What you are asked to do:
Collect the lines of the entries where "compared" shows up.

──────── Data for this task ────────

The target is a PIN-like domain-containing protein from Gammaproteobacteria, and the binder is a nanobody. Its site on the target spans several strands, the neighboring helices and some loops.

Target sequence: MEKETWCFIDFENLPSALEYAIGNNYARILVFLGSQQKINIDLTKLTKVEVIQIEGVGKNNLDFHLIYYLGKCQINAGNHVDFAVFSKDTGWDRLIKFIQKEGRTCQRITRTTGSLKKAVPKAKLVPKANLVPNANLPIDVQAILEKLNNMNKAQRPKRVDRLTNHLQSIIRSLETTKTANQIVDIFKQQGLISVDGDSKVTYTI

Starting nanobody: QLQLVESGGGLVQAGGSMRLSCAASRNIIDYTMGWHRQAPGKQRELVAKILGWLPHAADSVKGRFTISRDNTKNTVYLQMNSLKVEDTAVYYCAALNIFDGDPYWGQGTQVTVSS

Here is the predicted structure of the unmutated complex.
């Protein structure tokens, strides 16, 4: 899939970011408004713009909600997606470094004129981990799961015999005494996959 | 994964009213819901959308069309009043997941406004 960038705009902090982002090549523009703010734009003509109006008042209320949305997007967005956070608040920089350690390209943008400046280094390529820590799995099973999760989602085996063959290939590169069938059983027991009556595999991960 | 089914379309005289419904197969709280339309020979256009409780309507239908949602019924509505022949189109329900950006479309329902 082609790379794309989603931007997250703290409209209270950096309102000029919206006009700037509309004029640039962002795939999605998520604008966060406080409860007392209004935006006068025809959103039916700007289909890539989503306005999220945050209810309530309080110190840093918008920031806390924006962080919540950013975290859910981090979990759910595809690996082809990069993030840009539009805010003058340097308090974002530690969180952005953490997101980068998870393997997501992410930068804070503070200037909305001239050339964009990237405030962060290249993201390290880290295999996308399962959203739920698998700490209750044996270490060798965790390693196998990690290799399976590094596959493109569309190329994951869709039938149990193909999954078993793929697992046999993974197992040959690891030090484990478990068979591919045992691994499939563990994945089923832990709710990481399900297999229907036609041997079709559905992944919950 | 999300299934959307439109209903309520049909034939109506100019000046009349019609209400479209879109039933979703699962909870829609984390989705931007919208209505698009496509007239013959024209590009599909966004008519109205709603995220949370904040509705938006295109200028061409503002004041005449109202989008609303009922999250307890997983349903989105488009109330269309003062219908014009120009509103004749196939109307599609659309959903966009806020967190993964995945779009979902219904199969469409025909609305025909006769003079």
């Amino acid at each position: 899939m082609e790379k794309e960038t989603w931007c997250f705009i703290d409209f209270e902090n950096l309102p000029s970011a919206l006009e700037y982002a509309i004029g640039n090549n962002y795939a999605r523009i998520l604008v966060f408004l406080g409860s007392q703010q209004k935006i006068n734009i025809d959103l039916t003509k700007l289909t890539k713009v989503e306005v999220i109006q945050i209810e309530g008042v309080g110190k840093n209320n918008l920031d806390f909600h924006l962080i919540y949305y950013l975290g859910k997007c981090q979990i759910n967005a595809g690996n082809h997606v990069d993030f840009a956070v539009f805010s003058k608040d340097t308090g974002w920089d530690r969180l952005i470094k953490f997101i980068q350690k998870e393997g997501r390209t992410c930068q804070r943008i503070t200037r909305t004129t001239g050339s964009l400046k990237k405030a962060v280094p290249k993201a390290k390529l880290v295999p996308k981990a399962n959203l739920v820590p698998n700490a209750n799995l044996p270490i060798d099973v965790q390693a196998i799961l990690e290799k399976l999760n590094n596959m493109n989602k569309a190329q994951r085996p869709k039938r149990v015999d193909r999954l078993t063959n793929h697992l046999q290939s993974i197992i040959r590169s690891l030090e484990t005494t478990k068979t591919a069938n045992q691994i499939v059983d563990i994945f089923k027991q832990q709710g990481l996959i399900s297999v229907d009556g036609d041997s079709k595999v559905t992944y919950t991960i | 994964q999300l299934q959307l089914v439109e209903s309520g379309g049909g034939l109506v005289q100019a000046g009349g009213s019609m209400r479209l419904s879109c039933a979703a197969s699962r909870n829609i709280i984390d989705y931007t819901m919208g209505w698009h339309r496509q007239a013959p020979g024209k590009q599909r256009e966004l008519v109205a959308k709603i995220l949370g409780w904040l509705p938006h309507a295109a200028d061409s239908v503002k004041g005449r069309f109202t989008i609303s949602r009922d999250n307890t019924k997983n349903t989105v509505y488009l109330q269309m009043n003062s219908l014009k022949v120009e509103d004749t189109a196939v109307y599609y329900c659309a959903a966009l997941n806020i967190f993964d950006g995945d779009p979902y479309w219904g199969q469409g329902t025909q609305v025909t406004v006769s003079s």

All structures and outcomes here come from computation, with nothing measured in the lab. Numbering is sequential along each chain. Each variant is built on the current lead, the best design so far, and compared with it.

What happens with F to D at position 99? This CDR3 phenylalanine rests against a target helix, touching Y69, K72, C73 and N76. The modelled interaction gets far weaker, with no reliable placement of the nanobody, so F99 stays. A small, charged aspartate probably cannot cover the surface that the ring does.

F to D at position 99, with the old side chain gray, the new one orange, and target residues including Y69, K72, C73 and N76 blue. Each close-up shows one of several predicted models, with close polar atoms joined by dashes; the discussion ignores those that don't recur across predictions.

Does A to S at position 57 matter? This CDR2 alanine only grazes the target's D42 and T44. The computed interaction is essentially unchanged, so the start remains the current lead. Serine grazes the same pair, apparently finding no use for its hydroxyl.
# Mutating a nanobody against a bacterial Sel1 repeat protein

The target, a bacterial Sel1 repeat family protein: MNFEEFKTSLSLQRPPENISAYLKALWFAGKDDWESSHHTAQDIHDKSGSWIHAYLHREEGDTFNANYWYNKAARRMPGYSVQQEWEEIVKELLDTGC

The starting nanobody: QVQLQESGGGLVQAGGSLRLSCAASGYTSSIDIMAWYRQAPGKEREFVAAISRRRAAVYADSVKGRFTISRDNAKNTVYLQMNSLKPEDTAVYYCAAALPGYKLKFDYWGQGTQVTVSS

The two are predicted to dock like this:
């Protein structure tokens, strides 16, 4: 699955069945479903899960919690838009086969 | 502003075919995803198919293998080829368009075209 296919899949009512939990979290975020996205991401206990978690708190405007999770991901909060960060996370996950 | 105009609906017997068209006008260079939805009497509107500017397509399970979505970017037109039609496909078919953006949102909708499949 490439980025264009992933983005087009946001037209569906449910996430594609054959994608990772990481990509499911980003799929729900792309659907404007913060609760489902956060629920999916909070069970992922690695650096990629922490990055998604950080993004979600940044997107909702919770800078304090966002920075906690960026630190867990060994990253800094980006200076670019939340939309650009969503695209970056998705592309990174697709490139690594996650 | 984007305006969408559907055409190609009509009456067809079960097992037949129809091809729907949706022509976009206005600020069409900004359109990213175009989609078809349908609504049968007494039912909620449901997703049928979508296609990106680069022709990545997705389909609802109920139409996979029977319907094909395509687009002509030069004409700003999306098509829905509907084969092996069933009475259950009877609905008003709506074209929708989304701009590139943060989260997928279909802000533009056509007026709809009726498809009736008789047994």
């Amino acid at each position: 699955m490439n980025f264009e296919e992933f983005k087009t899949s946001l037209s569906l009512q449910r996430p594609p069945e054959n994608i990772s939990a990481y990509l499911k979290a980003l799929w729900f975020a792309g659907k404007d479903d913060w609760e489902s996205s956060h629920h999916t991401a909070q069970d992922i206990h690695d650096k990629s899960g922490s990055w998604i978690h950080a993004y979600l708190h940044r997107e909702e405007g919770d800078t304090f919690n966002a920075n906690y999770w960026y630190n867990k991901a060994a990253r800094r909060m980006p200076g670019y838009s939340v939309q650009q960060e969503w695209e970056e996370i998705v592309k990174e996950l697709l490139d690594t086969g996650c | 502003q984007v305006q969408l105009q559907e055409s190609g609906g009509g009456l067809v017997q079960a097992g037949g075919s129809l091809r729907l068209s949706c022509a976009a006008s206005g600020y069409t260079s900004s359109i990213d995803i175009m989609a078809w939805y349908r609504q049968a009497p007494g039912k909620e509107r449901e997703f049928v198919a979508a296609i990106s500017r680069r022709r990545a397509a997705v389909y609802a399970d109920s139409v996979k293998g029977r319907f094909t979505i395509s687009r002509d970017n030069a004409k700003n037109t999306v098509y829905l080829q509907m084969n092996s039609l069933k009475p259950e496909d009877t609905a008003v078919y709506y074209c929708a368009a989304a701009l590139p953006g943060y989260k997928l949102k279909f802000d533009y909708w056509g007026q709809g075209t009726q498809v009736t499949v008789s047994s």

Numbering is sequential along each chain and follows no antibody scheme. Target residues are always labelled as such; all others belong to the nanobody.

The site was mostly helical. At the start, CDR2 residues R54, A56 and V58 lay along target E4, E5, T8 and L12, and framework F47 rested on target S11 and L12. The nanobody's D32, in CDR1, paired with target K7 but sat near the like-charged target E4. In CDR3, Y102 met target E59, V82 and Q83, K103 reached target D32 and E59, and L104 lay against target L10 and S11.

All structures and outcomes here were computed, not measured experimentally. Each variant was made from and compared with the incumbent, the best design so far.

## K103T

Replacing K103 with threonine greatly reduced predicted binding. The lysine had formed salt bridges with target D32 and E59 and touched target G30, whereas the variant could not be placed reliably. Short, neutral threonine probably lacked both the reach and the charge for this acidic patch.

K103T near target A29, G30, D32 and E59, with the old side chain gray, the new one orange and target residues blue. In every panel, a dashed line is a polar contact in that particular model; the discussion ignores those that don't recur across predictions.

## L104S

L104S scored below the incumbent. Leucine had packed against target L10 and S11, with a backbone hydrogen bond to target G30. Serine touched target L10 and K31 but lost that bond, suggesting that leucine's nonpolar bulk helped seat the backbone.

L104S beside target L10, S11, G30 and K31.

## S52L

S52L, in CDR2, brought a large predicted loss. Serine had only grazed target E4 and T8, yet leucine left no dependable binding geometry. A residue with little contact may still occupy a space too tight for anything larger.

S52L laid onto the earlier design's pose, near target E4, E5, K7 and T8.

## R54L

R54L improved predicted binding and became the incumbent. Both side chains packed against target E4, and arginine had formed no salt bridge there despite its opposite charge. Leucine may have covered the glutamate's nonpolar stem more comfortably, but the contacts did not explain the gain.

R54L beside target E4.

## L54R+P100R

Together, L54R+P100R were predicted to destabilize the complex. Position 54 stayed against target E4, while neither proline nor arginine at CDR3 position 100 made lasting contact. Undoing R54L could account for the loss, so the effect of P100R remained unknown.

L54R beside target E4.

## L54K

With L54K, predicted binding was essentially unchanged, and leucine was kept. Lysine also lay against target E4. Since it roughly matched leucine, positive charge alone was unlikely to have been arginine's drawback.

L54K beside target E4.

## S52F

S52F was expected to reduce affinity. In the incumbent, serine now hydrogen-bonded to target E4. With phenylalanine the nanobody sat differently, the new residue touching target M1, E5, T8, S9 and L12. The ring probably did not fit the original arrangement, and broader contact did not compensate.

────────

Expected output:
All structures and outcomes here come from computation, with nothing measured in the lab. Numbering is sequential along each chain. Each variant is built on the current lead, the best design so far, and compared with it.
All structures and outcomes here were computed, not measured experimentally. Each variant was made from and compared with the incumbent, the best design so far.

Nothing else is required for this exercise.